Behaviorism as an approach in education only focuses and emphasizes on the role played by the surrounding factors in influencing the learning within an individual. Behaviorists like John Lock hold that infants are born with what he termed as ‘empty cabinet’ or the ‘tabula rasa’ which means that they have devoid of content and it is only through their interaction with the environment that they get to acquire behavior (Phillips & Soltis, 2009)). Similarity, these environments are different to different people and therefore, making people to be wired concerning their environmental factors.
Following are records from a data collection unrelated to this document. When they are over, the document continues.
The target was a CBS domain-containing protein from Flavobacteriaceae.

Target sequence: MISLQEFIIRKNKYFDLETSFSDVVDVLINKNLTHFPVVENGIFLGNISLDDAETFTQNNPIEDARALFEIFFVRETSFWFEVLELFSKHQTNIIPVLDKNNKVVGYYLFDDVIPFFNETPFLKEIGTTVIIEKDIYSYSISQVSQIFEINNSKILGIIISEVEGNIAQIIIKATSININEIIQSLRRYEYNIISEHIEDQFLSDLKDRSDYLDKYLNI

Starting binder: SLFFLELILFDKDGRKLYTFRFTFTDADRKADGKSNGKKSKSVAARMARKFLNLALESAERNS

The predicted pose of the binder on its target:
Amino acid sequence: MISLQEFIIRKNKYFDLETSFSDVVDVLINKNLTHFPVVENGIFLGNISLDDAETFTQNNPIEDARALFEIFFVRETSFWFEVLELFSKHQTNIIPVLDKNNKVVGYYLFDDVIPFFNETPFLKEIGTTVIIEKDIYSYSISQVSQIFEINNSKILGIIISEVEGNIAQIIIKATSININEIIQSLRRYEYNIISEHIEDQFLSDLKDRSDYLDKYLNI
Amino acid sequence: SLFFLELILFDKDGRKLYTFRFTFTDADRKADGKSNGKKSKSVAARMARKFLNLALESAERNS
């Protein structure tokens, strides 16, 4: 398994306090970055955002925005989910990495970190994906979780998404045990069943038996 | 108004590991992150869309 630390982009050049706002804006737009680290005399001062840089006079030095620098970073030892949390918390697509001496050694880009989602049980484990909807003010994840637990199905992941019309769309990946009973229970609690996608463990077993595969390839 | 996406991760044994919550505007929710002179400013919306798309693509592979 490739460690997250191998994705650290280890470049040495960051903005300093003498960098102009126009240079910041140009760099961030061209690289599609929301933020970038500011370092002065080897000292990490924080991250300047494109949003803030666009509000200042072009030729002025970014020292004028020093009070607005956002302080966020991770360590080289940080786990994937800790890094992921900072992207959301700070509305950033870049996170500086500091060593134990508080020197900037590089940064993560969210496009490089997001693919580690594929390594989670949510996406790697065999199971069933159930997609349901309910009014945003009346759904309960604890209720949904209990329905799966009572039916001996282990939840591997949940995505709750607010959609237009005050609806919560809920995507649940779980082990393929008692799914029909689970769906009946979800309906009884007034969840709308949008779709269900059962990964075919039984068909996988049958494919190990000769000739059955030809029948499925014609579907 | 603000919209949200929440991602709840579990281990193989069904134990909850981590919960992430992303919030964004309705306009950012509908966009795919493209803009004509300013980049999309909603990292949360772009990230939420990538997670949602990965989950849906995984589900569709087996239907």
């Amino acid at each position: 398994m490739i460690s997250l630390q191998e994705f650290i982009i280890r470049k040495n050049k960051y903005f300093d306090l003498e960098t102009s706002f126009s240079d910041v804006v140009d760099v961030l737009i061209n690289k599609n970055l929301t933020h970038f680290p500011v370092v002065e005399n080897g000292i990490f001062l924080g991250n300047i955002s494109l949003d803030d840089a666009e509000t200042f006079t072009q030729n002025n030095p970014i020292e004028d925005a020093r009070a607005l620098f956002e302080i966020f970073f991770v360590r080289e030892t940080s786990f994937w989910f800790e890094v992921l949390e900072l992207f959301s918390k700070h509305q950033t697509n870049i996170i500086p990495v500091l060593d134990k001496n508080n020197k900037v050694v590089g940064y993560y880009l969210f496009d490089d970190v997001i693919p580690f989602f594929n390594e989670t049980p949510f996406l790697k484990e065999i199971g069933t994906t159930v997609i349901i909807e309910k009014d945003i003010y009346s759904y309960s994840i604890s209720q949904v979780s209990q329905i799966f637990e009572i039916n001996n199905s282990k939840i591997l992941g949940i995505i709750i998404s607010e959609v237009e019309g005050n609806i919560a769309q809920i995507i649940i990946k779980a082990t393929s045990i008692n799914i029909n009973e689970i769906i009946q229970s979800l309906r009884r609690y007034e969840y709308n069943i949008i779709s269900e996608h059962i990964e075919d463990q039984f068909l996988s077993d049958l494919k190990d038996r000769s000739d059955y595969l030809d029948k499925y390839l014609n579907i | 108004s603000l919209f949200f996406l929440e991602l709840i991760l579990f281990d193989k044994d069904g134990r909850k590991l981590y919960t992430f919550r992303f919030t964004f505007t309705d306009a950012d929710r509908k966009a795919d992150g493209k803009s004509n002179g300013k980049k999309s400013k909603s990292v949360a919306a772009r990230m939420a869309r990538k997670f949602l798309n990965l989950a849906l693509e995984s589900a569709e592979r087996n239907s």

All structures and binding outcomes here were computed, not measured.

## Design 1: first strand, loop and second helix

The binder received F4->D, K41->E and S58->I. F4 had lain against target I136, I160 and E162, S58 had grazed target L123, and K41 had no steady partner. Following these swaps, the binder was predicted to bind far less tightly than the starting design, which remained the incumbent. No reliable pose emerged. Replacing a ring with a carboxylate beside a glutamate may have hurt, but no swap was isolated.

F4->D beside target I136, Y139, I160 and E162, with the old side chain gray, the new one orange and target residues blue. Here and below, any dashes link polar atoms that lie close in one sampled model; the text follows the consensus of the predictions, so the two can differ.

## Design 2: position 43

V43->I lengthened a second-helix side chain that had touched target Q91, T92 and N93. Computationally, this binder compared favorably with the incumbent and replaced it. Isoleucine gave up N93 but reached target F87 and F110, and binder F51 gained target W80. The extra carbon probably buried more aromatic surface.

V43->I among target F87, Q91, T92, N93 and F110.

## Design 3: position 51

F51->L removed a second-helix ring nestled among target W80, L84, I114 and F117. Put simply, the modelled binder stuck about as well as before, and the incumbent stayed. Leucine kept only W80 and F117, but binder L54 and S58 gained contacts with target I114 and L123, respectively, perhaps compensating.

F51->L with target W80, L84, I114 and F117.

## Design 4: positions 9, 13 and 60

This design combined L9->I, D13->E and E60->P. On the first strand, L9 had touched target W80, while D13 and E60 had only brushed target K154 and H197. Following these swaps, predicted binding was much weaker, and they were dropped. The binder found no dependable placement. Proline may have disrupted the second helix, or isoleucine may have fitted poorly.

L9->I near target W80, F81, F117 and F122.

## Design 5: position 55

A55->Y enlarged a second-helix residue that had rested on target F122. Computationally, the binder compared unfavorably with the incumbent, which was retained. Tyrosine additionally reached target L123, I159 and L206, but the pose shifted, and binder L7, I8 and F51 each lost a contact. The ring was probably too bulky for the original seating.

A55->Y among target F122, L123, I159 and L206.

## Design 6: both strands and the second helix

Classical conditioning as one of the types of conditioning to produce learning among learners helps teachers instill the behaviour among the learners through punishing poor behaviour and rewarding desirable ones (Schunk, 2012). In most of the teaching sections, I frequently use this to encourage excellent and helpful behaviour like clapping as a sign of appreciation of well-answered question. However, I am cautious not to use it to discriminate some learners holding in my mind that students have different levels of understanding.
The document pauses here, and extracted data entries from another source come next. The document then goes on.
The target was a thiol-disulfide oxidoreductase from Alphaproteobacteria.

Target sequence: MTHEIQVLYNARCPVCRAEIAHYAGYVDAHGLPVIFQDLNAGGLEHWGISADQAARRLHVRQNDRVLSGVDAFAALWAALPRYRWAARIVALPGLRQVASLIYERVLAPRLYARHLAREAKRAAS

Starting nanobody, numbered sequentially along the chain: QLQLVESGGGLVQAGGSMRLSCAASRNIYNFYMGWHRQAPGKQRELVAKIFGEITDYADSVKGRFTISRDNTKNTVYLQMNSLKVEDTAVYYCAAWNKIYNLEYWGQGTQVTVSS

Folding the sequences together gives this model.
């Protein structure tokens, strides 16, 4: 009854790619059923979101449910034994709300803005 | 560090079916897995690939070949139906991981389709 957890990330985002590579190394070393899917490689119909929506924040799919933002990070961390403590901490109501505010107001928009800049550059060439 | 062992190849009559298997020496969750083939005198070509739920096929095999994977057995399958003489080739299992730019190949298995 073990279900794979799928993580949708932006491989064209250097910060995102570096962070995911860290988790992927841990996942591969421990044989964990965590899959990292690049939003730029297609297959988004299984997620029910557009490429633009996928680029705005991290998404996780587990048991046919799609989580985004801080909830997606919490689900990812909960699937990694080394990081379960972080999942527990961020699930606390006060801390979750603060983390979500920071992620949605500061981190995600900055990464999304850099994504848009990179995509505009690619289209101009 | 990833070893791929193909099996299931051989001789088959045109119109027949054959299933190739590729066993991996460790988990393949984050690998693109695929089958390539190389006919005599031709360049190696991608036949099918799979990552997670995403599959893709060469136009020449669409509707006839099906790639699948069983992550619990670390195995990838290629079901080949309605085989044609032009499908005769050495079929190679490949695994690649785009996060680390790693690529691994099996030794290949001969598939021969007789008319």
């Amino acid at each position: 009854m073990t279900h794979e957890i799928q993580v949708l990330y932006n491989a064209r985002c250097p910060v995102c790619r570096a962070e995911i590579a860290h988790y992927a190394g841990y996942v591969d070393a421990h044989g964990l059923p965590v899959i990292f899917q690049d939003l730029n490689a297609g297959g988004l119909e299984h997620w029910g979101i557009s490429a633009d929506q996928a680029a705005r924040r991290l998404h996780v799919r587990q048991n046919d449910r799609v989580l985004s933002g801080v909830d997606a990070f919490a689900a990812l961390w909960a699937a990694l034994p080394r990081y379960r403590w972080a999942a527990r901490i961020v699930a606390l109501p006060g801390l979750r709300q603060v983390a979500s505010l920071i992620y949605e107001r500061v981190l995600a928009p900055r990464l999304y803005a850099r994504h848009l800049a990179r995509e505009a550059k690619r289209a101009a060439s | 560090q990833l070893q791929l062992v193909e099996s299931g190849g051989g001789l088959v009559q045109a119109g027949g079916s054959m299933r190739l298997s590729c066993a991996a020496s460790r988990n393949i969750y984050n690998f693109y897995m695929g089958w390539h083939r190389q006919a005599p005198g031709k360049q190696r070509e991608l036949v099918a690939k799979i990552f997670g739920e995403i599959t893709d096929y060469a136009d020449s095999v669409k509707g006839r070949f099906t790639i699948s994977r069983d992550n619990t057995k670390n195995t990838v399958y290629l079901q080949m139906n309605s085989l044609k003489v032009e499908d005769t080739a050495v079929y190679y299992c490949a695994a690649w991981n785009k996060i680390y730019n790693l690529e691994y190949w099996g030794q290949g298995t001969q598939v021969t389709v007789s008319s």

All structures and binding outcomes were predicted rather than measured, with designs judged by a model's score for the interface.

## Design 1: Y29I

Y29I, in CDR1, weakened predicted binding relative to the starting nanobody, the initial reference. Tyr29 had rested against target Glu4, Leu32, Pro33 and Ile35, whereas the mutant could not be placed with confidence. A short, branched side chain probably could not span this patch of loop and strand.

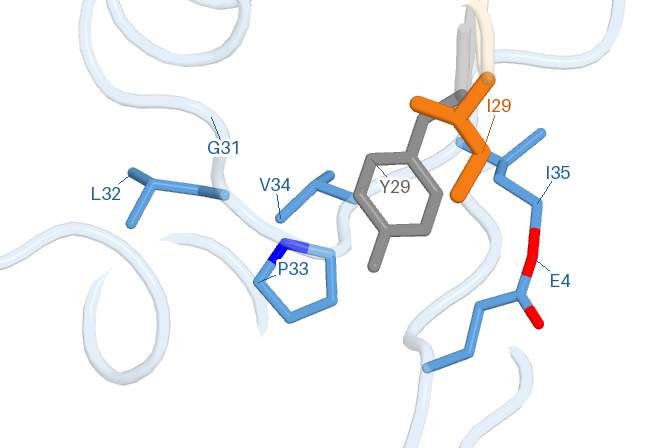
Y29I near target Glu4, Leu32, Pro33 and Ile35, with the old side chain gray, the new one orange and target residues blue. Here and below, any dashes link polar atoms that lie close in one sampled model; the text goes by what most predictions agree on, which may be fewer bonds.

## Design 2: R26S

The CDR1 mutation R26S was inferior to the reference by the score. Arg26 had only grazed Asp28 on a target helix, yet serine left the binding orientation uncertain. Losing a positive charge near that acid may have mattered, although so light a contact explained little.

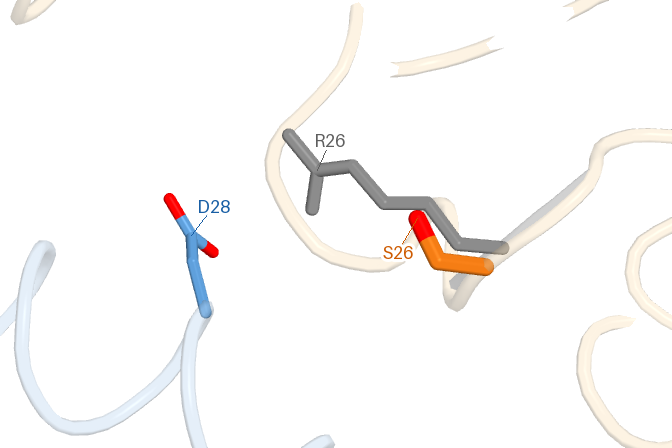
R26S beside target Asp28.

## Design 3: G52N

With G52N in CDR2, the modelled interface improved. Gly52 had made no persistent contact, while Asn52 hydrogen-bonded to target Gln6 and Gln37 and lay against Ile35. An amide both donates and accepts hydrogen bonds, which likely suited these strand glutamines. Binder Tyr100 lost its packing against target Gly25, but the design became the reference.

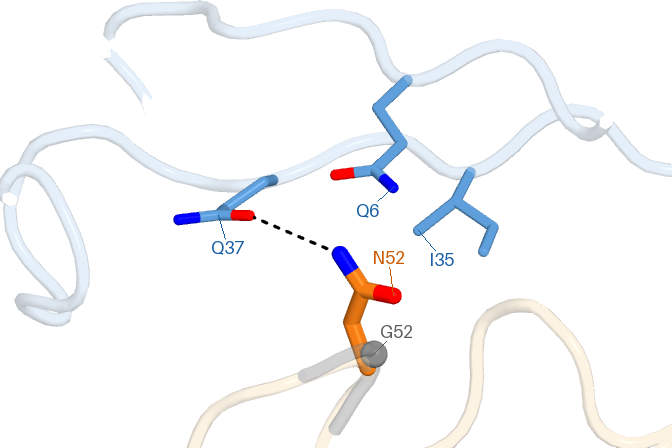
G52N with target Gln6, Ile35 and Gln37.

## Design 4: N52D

In this week’s reading, I started with the work of Hattie and Donoghue, which I enjoyed reading the models of learning and various strategies used in certain stages in the cycle of learning. In my teaching career, I always use different teaching strategies just within the content of a subject which is connected to the article by Hattie and Donoghue. In my reading, I came across a model of skill, will and thrill, which means that learning is a phrase that is from the surface to deep and then transfers. I always make sure that the learners understand the surface meaning of before proceeding to deeper learning. Further, the week’s reading by Phllips & Soltis provided a behavioral approach which is crucial in achieving a result among learner (Hattie & Donoghue, 2016). I ensure that students are encouraged to perform and portray good behaviour through encouragement and rewards, while bad manners are discouraged through punishments.
Hattie, John & Donoghue, Greg. (2016). Learning Strategies: A Synthesis and conceptual model. npj Science of Learning. 1. 16013. 10.1038/npjscilearn.2016.13.
Phillips, D.C., & Soltis, J.F. (2009). Perspectives on Learning (5th ed.). New York: Teachers College Press.
Schunk, D.H. (2012). Learning Theories: An Educational Perspective (6th ed.). Boston: Pearson.